Here are some of your contributions. What you wrote is in quotes. My comments are in italics.
I’ve forgotten more about economics and American government in the past year than you know. Braggadocio without bona fides.
Portraying yourself as intellectually curious is the funniest joke I’ve ever read on this blog. Sarcastic remark for the purpose of expanding exactly what argument?????
I have no interest in visiting a dirty tent city full of spoiled college students. Calling the demonstrators the great unwashed speaks volumes.
Okay, now here’s how it really works: The hauteur speaks for itself. Listen up you fools I got the real low down – Pay no attention to that man behind the curtain.

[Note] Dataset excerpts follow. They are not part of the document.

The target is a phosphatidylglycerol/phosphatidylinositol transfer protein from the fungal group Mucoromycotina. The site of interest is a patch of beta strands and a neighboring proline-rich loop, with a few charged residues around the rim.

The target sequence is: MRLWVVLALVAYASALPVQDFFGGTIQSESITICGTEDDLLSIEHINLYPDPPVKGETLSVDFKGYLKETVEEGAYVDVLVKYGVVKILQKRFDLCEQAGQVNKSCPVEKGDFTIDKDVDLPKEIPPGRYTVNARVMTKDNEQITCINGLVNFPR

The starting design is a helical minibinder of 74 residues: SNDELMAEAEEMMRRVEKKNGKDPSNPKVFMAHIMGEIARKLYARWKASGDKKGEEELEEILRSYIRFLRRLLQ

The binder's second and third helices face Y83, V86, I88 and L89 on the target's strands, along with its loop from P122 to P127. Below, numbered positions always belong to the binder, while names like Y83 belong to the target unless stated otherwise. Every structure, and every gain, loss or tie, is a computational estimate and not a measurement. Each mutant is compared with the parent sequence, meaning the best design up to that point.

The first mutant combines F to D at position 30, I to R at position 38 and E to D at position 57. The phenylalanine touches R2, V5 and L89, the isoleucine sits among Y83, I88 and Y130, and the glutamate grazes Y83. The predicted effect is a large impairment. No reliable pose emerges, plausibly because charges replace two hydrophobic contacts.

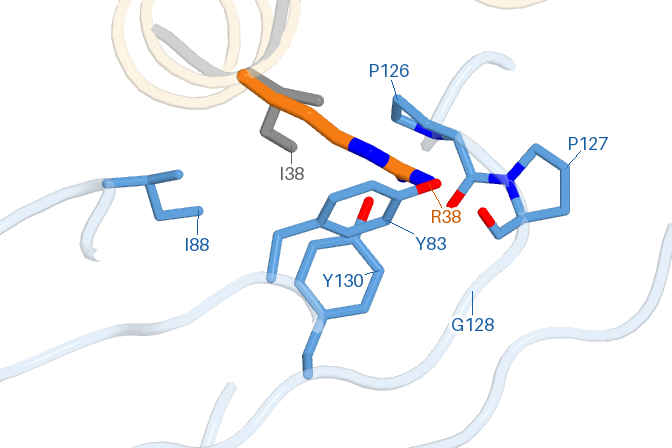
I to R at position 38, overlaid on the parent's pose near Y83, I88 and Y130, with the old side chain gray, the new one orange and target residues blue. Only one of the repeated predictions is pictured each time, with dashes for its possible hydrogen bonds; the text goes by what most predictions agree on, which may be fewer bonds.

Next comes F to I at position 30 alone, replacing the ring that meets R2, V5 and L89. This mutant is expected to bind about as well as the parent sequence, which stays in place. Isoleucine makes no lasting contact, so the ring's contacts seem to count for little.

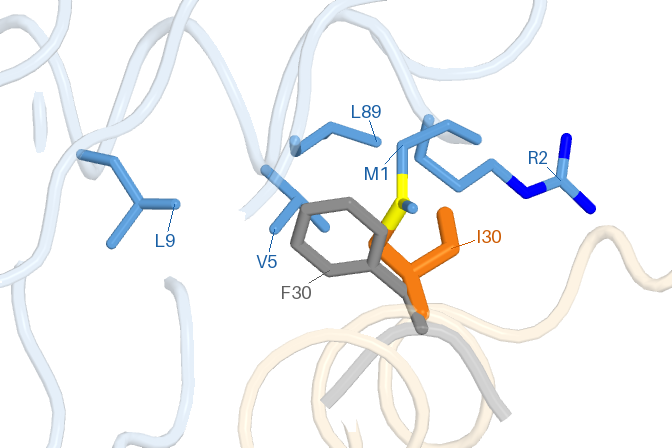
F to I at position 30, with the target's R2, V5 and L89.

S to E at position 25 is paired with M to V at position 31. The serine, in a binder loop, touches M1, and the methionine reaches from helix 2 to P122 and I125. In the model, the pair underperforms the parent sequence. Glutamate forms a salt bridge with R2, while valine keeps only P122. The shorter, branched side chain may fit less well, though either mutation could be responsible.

I know this because I am one of those reg writers. Which proves that some reg writers are there to suck wages from government contracts while holding a cynical outlook on the effects and consequences of their work. Sounds a bit too close to prostitution for me.
OldTimeLefty
Old Tyme Southpaw I noticed something. You never have anything to say…kind of like Hussein Obama. You are an impotent flamethrower. You’ve been putting off that talk with your socialist doctor haven’t you?
OTL – Spend as many posts ragging on me as you feel like – you’re only proving my point with every wasted word.
Let me know when you have something to contribute instead of just sucking people into pointless arguments.
But then that’s your purpose in posting in any thread, so perhaps you’re smarter after all.
OTL,
Try this one.
A married couple has a 22 year old son living at home, they are distraught by his behavior. Every time they have a party, the son pees in the living room.
Not knowing what to do, they take him to every psychiatrist is a 20 mile radius. The results are nil.
They hear of a new psychiatrist in town; grabbing their son, they rush off to see him. They describe the problem to the psychiatrist, who nods and taking the son by the shoulder leads him to a corner of his office. While there, he whispers in the sons ear. He then turns to the parents and assures them all will be fine.
That week end, the parents have another party and the son remains continent. The parents are ecstatic and rush off to congratulate the psychiatrist. They beg him to tell them what he did for their son. He replies “I told him not to pee in the living room anymore”.